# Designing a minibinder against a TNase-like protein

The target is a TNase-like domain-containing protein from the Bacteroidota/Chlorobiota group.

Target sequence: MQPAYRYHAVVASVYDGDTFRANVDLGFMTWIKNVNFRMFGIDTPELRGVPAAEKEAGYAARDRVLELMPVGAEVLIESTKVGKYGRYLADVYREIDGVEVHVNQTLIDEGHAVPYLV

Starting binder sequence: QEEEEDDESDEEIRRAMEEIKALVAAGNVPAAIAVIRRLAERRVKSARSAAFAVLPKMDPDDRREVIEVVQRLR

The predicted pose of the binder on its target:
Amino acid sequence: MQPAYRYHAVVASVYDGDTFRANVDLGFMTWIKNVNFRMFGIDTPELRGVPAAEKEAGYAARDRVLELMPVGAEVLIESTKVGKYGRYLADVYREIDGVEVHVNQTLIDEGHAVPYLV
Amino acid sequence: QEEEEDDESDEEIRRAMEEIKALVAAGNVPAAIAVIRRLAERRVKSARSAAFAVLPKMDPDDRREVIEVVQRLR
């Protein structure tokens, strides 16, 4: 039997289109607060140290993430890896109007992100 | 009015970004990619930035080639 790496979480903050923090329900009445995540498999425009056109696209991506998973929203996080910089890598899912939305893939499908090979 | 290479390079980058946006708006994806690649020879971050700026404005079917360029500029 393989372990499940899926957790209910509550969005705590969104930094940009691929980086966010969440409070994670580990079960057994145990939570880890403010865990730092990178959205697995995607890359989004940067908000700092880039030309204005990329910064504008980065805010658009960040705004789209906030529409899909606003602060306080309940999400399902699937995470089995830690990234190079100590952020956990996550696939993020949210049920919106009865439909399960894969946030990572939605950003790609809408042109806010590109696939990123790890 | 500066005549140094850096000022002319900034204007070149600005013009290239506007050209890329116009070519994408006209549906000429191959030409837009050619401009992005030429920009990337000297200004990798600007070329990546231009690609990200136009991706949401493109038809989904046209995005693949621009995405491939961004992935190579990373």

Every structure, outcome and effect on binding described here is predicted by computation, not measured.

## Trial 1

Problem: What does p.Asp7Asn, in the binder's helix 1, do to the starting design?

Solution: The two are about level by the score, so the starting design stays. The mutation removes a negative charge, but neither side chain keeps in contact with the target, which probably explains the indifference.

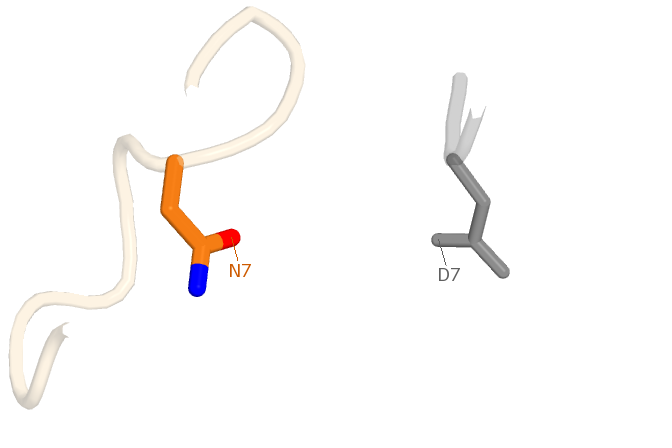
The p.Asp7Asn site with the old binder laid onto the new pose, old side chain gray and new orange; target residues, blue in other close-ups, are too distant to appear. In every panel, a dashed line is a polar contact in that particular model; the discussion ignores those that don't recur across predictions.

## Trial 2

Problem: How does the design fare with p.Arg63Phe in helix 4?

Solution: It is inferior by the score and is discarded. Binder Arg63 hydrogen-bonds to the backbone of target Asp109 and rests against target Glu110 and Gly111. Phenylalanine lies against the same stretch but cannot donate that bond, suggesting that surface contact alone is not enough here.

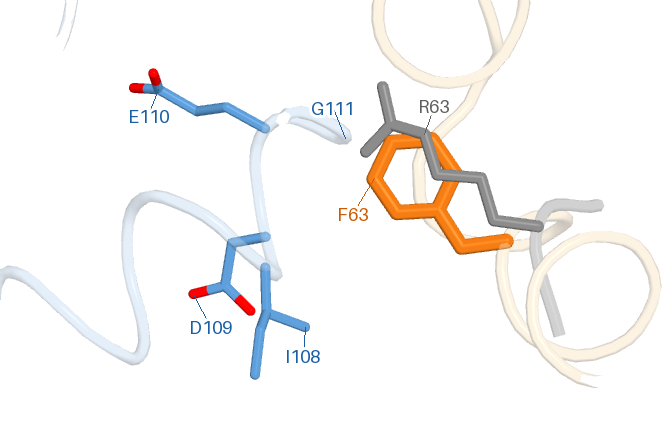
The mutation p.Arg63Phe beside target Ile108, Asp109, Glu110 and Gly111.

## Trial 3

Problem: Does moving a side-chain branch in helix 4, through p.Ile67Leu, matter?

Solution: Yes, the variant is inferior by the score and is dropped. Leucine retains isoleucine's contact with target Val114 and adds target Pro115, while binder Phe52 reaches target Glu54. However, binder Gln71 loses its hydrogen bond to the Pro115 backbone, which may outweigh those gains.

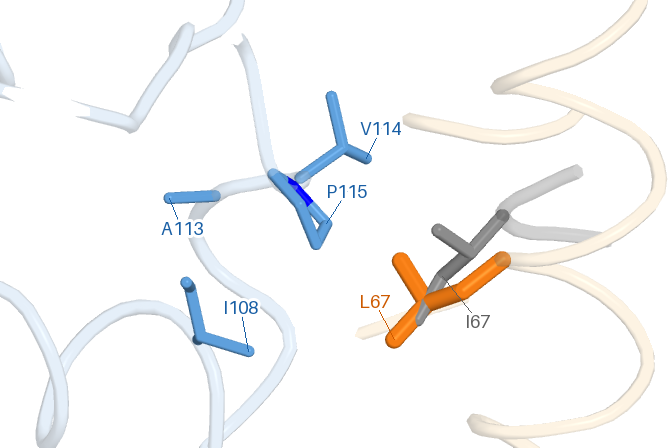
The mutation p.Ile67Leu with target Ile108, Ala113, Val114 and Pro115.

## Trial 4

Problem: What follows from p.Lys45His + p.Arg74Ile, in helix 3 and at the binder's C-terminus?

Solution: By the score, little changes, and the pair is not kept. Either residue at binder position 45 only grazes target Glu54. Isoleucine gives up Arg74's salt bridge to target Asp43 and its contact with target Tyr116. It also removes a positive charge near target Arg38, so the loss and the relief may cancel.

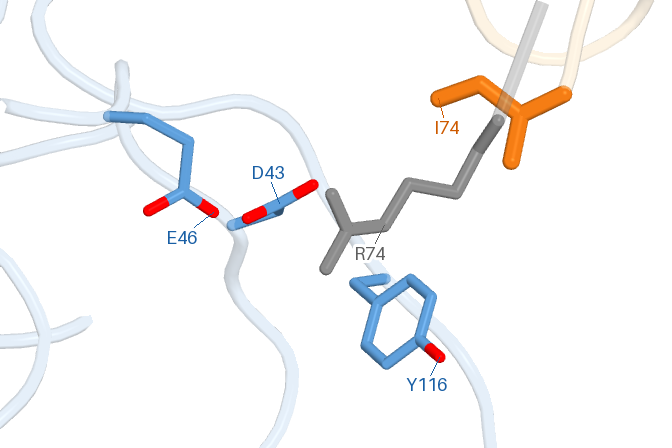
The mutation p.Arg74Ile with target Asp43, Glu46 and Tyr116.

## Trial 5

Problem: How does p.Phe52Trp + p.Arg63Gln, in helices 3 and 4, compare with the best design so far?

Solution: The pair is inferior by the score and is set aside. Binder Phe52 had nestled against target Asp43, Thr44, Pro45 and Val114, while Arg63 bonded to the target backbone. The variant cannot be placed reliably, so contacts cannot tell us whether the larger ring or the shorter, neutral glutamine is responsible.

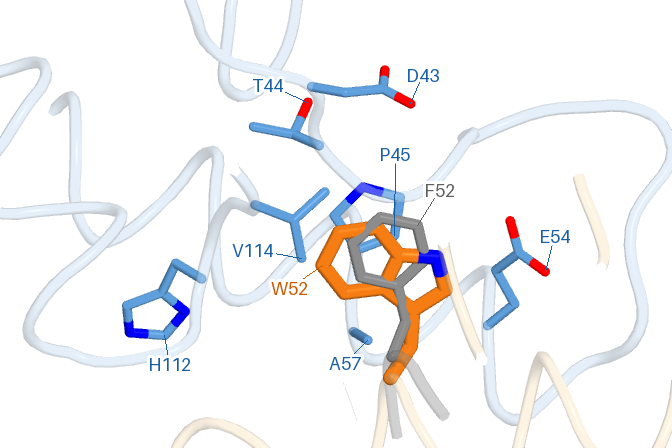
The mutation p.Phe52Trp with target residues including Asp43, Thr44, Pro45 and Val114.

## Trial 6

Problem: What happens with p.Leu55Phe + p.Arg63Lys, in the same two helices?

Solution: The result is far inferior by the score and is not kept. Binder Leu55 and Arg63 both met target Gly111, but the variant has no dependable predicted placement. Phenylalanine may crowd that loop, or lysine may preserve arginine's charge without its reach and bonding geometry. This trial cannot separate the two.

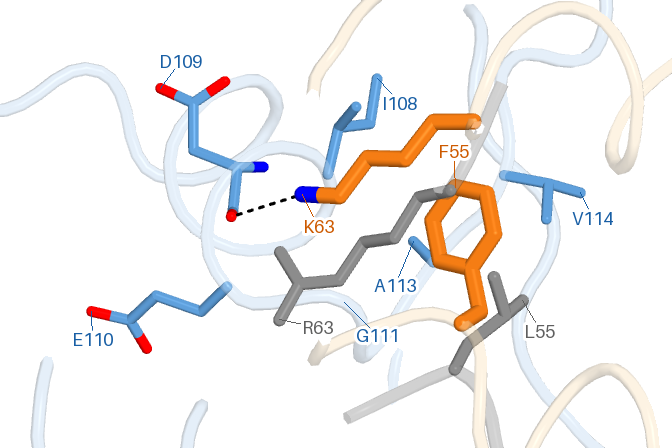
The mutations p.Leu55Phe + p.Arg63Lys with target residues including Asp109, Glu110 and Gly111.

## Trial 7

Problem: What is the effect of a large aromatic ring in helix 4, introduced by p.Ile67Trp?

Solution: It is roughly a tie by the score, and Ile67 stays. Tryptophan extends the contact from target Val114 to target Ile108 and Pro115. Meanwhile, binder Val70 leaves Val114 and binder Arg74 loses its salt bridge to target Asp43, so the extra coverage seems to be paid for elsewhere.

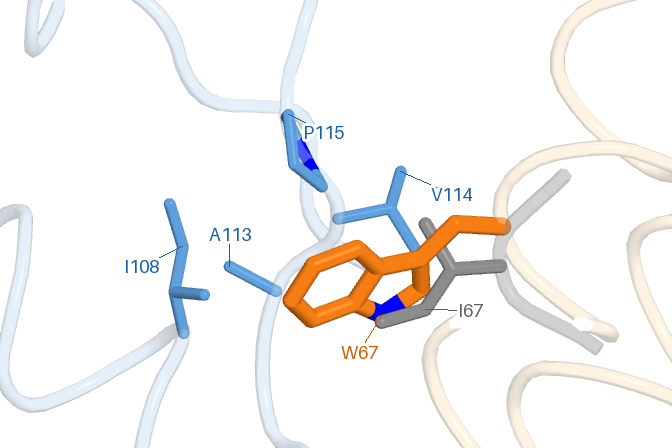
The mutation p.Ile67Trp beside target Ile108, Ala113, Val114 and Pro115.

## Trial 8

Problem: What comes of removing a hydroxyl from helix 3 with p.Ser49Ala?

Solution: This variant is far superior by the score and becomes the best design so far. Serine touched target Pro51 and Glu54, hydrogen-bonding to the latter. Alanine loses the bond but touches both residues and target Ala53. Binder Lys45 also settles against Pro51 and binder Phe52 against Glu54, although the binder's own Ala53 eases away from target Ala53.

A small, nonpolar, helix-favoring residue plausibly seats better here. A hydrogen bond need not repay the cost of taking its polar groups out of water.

● ● ● ● ● ● ●

BRIEF:
Using the data above, return the lines from the one holding "Problem: What follows" through the one holding "Problem: How does p.Phe52Trp" exactly, but not the pictures.

YOUR SOLUTION:
Problem: What follows from p.Lys45His + p.Arg74Ile, in helix 3 and at the binder's C-terminus?

Solution: By the score, little changes, and the pair is not kept. Either residue at binder position 45 only grazes target Glu54. Isoleucine gives up Arg74's salt bridge to target Asp43 and its contact with target Tyr116. It also removes a positive charge near target Arg38, so the loss and the relief may cancel.

The mutation p.Arg74Ile with target Asp43, Glu46 and Tyr116.

## Trial 5

Problem: How does p.Phe52Trp + p.Arg63Gln, in helices 3 and 4, compare with the best design so far?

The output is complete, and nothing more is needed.